The literary tradition written in Hebrew, from the biblical canon through medieval poetry to the revived modern literature of the nineteenth century onward.

Scope

This topic covers literature in Hebrew across three broad phases: the biblical and ancient literature, including its narrative and poetic art; the medieval Hebrew literature of Spain and elsewhere, especially its golden age of poetry; and the modern Hebrew literature that accompanied the language's revival from the nineteenth century to the literature of contemporary Israel.

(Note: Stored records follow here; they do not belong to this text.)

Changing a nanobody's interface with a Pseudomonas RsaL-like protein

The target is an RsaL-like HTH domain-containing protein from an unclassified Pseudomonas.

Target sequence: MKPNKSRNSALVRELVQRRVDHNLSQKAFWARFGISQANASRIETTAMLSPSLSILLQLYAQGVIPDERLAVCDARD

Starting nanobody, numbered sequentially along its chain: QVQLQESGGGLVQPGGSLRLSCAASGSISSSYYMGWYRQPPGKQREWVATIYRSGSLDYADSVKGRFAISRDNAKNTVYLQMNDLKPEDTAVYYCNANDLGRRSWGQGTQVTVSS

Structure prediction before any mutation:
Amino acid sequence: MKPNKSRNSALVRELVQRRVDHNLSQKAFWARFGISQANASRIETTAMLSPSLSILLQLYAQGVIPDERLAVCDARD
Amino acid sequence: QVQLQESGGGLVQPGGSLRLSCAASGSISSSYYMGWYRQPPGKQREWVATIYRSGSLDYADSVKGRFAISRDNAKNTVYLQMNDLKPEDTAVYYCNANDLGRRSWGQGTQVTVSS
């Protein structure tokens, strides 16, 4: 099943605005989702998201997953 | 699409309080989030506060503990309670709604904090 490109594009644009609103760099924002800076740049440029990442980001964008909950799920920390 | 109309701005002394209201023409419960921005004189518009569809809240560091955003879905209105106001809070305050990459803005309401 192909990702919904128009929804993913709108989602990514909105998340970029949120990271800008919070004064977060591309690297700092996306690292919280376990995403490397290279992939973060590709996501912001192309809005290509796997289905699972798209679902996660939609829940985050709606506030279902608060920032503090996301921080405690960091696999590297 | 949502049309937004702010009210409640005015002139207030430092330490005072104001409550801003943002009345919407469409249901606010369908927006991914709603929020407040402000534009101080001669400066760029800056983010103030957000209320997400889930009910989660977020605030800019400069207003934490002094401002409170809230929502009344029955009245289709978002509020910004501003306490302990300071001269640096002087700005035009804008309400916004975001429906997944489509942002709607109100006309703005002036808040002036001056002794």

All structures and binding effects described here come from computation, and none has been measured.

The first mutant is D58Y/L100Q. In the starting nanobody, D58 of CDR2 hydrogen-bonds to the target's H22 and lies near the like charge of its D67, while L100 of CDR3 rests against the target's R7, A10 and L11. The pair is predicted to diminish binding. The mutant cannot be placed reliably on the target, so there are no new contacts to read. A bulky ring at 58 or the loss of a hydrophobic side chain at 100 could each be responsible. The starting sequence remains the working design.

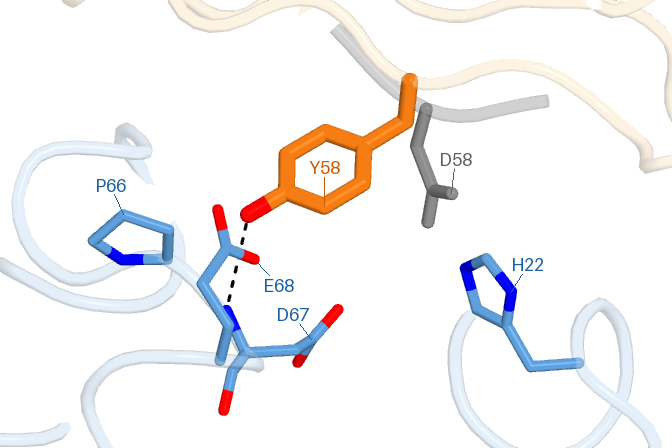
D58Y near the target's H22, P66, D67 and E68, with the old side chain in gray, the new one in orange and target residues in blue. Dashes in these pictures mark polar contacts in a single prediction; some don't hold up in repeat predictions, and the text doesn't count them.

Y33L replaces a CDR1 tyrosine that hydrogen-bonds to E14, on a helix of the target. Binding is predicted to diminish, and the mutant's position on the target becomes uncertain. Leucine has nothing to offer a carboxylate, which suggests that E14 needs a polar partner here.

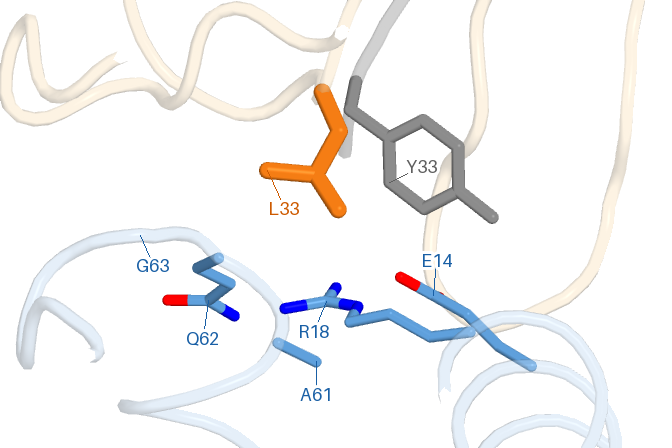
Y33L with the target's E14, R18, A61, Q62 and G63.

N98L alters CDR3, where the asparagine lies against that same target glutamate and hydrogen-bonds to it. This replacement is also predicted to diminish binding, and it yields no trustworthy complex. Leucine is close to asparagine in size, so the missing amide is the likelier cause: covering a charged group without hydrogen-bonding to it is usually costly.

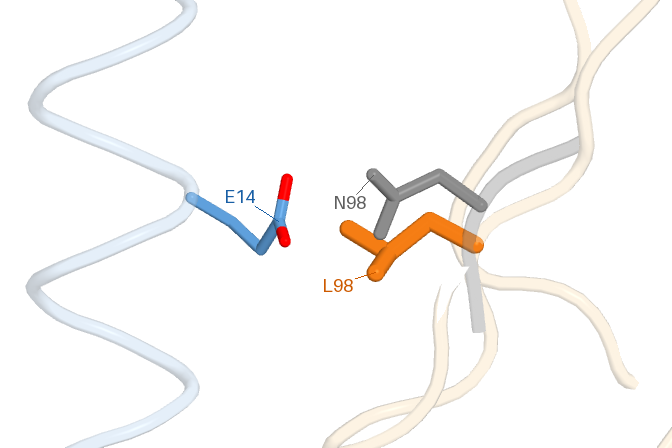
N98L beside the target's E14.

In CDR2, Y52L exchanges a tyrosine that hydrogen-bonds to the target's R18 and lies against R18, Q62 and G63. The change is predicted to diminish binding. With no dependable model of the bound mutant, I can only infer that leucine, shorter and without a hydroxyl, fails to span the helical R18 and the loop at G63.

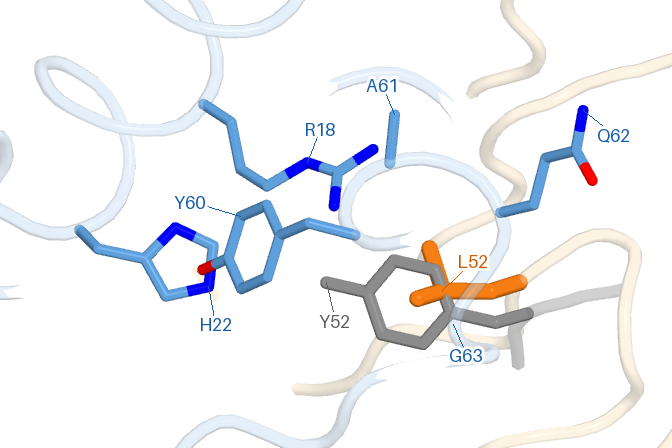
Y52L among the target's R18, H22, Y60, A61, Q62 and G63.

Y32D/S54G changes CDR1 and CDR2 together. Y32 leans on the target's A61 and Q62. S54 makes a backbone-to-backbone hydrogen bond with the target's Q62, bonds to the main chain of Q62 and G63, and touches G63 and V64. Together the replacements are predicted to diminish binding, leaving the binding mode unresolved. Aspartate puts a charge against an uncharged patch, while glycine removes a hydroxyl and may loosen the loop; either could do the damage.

It treats the literary qualities of the Hebrew Bible, classical and medieval forms, and modern fiction and poetry.

Core questions

  • What are the literary qualities of the Hebrew Bible?
  • What characterized the medieval golden age of Hebrew poetry?
  • How was Hebrew revived as a modern literary language?
  • How did modern Hebrew literature develop alongside Zionism and the state of Israel?

Key concepts

  • biblical narrative art
  • medieval Hebrew poetry
  • the revival of Hebrew
  • Haskalah literature
  • modern Israeli literature

Key theories

The literary reading of the Bible
Robert Alter argued that biblical narrative is a sophisticated literary art with deliberate conventions of repetition, dialogue, and characterization, deserving close literary reading.

History

Hebrew literature begins with the Bible, whose narrative and poetry shaped Western letters. Medieval Hebrew poetry flourished in Muslim Spain with figures such as Yehuda Halevi. After centuries as primarily a sacred and scholarly language, Hebrew was revived as a literary and spoken language from the nineteenth century, producing a modern literature crowned by the Nobel laureate S. Y. Agnon and the literature of contemporary Israel.

Debates

Reading the Bible as literature
Scholars debate the extent to which the Hebrew Bible should be read as literary art rather than only as religious or historical text, a view advanced by Alter.

Key figures

  • Robert Alter
  • S. Y. Agnon
  • Hayim Nahman Bialik
  • Yehuda Halevi
  • Amos Oz

Related topics

Seminal works

  • alter1981
  • agnon1939
  • mintz1989

Frequently asked questions

Was Hebrew always a literary language?
Hebrew was used continuously for sacred and scholarly writing but was revived as an everyday spoken and modern literary language only from the nineteenth century.
Is the Bible studied as Hebrew literature?
Yes. Beyond its religious significance, the Hebrew Bible is studied as a foundational work of literary art, as in Robert Alter's influential analyses.